Brief
In the entries below, begin at the line with "Biochemist: The first" and stop after the line with "Mutations in a"; output those lines exactly and omit the pictures.

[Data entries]
======
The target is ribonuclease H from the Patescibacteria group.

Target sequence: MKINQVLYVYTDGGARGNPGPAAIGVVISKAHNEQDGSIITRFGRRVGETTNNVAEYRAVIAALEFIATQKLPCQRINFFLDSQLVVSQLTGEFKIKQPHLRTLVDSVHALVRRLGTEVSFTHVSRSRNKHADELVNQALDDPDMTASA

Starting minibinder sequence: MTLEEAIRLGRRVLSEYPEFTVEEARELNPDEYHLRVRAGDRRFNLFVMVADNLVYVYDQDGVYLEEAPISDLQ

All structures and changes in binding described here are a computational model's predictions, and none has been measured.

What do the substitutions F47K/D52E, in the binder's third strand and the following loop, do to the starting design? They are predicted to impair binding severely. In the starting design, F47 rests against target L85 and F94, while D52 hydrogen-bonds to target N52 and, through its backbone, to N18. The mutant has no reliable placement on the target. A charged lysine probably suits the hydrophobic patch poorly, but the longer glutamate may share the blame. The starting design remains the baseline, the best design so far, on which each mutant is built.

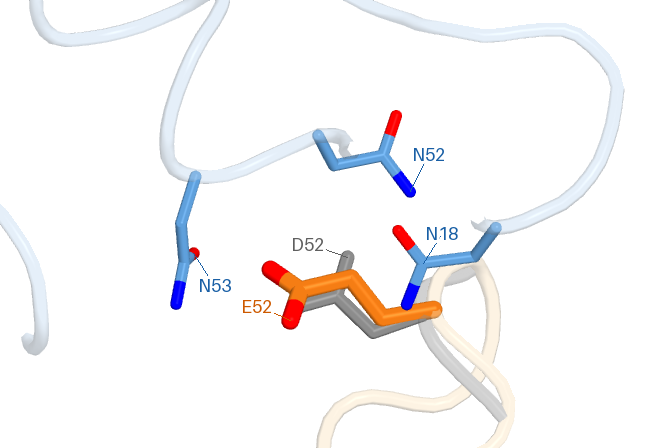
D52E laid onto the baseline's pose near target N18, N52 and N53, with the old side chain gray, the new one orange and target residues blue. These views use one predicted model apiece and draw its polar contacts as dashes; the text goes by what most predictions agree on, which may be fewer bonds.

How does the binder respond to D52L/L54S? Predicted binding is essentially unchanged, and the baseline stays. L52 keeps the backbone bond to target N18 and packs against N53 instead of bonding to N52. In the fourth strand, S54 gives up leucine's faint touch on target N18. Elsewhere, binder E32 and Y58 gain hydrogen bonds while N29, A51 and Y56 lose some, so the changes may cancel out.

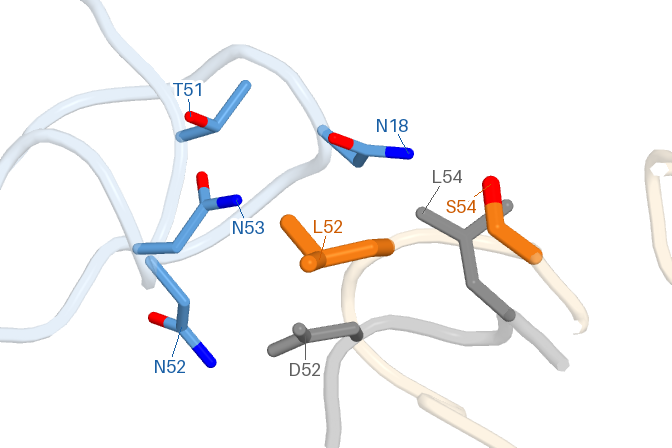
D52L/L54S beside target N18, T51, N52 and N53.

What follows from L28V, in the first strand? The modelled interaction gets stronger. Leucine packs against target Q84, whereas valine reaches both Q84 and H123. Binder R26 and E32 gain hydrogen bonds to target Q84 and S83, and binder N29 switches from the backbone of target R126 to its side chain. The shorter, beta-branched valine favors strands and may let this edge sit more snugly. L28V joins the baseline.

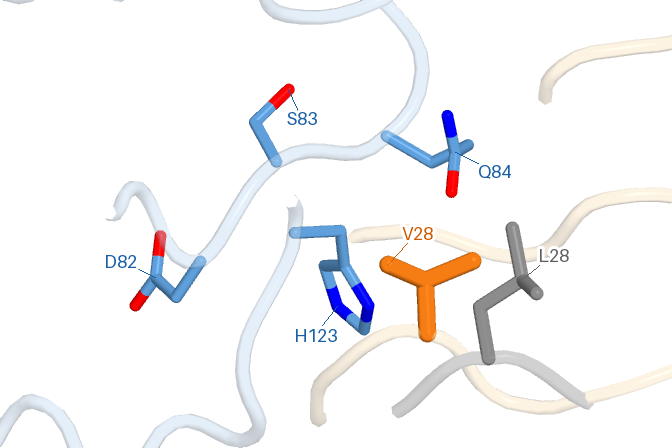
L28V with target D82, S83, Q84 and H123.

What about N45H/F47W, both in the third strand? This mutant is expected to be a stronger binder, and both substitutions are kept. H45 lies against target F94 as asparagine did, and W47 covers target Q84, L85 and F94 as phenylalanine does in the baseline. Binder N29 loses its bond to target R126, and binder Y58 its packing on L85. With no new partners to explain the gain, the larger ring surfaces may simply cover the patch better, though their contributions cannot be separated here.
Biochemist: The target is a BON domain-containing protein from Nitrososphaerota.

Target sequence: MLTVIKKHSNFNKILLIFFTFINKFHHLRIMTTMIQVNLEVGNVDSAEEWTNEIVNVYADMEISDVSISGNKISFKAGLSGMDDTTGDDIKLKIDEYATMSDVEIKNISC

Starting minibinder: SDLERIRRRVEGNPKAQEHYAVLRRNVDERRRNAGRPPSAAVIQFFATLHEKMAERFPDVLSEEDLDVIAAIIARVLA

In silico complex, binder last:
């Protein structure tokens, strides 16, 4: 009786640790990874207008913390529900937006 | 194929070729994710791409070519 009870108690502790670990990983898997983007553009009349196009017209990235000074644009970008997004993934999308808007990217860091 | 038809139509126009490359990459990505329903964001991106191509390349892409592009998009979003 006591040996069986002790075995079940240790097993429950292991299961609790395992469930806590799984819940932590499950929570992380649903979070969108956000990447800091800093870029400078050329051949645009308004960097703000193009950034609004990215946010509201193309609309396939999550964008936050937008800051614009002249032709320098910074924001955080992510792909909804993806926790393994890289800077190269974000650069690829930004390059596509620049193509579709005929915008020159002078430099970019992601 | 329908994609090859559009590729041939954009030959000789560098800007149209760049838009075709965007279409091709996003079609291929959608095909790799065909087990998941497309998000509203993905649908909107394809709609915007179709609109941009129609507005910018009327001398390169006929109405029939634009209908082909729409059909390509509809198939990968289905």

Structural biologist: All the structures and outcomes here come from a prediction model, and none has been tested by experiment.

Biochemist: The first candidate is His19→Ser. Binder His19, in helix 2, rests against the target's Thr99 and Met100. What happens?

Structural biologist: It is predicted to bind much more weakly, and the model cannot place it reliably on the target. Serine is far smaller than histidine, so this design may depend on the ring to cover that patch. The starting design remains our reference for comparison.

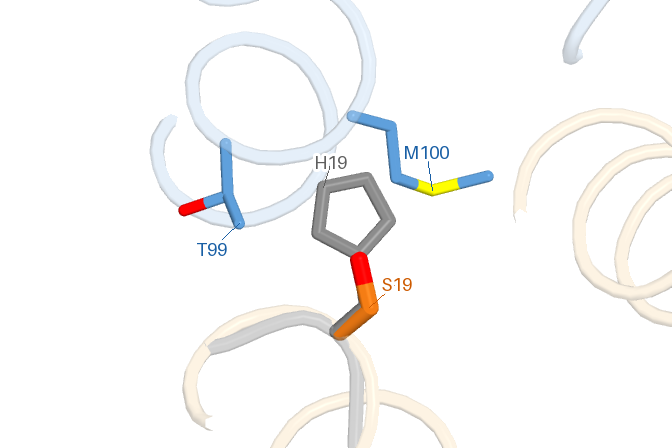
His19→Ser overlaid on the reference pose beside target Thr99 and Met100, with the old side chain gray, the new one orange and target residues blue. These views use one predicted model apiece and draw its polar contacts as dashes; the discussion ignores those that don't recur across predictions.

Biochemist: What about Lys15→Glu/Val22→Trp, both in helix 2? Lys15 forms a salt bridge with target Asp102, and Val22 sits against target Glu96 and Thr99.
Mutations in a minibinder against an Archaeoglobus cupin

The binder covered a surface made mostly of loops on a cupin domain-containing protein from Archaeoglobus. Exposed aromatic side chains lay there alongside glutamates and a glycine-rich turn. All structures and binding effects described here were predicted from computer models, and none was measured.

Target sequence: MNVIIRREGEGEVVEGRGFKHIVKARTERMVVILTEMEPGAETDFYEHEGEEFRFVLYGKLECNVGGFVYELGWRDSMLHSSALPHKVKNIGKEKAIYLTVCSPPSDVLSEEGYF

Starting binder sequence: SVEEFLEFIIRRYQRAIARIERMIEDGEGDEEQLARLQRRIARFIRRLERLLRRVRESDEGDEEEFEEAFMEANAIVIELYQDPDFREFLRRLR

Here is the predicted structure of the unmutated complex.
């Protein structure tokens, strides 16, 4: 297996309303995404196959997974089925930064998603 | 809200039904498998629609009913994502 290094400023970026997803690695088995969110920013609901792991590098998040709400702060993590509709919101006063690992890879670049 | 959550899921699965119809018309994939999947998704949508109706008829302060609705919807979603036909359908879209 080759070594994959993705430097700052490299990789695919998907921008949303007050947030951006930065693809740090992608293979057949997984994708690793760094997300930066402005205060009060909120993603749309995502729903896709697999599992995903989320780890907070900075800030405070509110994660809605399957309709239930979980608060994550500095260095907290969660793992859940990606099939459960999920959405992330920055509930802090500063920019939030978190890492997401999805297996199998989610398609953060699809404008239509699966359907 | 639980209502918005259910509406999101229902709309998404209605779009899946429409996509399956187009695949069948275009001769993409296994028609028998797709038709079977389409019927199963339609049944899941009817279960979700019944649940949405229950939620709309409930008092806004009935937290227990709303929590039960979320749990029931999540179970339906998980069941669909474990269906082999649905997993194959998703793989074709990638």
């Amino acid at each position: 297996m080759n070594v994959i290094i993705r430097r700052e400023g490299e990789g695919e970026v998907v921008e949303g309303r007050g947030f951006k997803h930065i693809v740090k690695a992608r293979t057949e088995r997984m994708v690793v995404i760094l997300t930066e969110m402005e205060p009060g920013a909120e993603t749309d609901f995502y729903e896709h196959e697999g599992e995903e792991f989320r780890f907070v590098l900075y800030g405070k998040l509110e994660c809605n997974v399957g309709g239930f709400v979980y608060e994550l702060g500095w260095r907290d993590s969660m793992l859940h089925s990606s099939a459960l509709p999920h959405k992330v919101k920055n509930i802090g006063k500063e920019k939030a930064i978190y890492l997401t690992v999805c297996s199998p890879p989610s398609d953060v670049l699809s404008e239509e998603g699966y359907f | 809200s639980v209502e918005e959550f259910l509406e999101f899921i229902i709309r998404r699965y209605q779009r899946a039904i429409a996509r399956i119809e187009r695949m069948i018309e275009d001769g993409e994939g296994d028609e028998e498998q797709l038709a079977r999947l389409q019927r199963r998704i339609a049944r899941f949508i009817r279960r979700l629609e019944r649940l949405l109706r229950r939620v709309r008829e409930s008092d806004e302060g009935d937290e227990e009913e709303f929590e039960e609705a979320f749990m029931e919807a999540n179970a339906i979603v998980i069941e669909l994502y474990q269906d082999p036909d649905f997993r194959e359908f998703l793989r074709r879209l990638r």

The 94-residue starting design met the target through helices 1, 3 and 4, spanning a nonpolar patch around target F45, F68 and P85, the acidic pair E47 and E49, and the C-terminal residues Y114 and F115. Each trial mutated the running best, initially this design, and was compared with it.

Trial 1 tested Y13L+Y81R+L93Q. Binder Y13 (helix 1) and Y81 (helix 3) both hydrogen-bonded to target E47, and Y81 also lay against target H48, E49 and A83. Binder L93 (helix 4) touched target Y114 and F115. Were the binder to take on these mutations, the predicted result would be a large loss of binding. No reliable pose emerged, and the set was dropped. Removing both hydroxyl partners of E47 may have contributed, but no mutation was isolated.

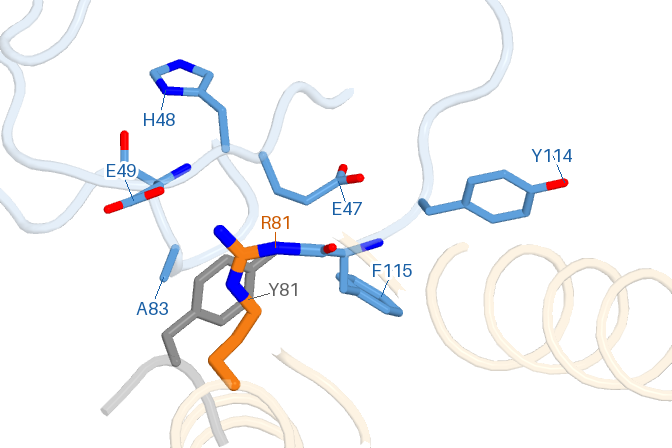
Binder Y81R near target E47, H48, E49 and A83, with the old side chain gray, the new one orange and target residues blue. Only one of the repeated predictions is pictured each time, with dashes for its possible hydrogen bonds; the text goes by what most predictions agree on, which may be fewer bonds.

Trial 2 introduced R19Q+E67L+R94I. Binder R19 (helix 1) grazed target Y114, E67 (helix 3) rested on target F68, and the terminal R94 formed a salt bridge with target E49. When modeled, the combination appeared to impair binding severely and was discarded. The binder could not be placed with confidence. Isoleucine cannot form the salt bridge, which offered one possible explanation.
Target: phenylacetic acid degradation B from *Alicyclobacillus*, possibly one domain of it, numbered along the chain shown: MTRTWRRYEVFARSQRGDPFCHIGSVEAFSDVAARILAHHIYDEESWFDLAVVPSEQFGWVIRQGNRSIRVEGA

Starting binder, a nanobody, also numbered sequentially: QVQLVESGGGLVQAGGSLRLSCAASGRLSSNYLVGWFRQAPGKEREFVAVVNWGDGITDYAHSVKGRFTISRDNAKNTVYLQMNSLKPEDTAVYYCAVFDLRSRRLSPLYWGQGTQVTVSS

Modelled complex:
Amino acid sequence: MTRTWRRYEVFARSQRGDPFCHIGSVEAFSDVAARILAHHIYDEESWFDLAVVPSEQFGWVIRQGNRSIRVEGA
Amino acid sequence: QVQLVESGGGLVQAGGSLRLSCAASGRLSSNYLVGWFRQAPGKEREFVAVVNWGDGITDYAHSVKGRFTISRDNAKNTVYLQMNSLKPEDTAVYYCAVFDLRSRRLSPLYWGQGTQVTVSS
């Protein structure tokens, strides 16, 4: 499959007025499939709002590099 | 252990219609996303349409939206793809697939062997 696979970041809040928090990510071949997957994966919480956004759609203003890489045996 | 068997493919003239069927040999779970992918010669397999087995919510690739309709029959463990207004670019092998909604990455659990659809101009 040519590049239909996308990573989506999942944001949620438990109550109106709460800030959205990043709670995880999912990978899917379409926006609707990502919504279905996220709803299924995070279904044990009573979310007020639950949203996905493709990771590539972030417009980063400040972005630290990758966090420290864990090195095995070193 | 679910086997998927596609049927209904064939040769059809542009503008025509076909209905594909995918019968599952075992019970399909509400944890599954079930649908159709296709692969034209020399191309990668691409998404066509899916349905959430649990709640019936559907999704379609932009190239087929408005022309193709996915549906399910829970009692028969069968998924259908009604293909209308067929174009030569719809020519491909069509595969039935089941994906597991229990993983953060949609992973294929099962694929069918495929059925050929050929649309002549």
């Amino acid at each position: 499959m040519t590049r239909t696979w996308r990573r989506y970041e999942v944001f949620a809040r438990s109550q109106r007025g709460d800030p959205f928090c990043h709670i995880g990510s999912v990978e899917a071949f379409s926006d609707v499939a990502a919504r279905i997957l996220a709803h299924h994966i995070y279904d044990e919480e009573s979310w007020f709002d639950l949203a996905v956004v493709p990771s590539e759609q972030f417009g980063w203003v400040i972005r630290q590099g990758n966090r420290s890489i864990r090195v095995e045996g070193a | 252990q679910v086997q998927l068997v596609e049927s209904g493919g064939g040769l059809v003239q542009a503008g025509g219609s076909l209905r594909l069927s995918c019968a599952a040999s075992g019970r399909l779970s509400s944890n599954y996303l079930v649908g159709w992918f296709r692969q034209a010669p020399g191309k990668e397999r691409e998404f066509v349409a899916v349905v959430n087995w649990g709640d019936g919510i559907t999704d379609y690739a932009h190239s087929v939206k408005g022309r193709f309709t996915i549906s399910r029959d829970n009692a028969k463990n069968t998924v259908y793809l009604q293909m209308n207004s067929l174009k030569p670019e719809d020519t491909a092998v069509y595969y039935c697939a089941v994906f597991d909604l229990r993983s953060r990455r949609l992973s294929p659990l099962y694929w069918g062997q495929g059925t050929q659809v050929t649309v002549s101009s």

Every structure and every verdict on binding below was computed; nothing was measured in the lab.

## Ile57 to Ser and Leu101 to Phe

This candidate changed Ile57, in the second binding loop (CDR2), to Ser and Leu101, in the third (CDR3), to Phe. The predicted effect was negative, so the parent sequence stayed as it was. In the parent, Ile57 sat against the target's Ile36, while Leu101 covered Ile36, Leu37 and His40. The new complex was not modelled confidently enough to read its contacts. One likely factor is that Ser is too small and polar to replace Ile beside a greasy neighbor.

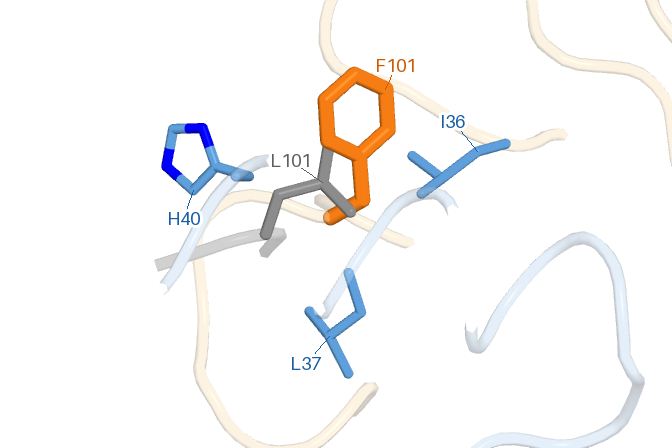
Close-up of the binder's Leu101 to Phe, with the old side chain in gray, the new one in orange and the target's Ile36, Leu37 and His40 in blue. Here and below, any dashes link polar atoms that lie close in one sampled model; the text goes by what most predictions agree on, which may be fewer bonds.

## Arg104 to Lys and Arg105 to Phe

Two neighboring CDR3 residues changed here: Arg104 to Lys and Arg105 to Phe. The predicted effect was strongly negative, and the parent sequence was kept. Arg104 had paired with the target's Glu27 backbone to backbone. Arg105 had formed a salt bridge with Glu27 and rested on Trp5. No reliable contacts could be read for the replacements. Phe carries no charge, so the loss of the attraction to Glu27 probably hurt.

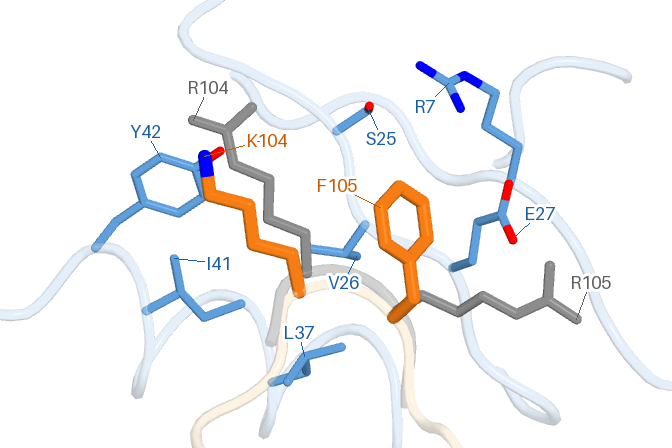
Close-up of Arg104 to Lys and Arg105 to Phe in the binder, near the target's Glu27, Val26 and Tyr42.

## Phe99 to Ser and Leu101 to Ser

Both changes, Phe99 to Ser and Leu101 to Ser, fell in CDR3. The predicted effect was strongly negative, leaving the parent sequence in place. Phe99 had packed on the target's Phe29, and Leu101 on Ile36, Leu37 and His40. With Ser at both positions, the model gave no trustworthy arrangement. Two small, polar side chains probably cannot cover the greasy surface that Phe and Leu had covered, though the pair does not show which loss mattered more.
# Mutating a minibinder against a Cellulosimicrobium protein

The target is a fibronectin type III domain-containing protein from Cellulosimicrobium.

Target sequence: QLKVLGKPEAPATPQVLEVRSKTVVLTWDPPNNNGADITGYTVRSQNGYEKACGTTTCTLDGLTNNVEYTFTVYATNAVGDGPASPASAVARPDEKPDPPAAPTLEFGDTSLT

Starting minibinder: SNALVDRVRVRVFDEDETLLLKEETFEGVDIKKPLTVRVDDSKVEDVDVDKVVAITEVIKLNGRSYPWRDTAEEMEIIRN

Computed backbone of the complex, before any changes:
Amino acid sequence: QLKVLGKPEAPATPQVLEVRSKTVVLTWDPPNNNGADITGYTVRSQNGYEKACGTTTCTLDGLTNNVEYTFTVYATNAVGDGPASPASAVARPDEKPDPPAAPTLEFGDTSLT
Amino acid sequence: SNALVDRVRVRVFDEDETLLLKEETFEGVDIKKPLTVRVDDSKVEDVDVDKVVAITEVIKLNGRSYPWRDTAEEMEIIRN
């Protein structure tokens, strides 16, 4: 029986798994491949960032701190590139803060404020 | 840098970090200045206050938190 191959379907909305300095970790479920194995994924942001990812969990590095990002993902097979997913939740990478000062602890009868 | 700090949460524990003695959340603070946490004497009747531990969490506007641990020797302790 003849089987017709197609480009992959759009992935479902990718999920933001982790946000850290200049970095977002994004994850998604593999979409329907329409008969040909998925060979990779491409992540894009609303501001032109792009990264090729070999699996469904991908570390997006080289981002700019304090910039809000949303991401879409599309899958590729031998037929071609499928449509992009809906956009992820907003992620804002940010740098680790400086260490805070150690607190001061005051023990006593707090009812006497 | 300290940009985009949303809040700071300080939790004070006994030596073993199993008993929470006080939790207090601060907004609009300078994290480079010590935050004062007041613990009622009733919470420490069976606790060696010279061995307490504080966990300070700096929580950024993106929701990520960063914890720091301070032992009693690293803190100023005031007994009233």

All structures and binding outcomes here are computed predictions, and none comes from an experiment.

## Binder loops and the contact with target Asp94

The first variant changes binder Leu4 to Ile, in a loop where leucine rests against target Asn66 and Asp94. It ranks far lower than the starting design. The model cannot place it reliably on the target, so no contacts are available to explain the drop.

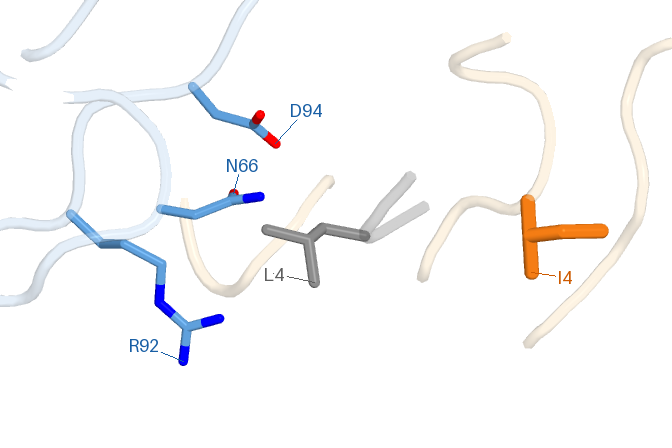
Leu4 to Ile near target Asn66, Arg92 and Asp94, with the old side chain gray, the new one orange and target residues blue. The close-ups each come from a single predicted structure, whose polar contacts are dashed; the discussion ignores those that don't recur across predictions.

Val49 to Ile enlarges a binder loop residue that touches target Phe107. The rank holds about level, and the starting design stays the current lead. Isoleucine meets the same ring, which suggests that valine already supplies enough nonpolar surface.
======
Written solution
Biochemist: The first candidate is His19→Ser. Binder His19, in helix 2, rests against the target's Thr99 and Met100. What happens?

Structural biologist: It is predicted to bind much more weakly, and the model cannot place it reliably on the target. Serine is far smaller than histidine, so this design may depend on the ring to cover that patch. The starting design remains our reference for comparison.

His19→Ser overlaid on the reference pose beside target Thr99 and Met100, with the old side chain gray, the new one orange and target residues blue. These views use one predicted model apiece and draw its polar contacts as dashes; the discussion ignores those that don't recur across predictions.

Biochemist: What about Lys15→Glu/Val22→Trp, both in helix 2? Lys15 forms a salt bridge with target Asp102, and Val22 sits against target Glu96 and Thr99.
Mutations in a minibinder against an Archaeoglobus cupin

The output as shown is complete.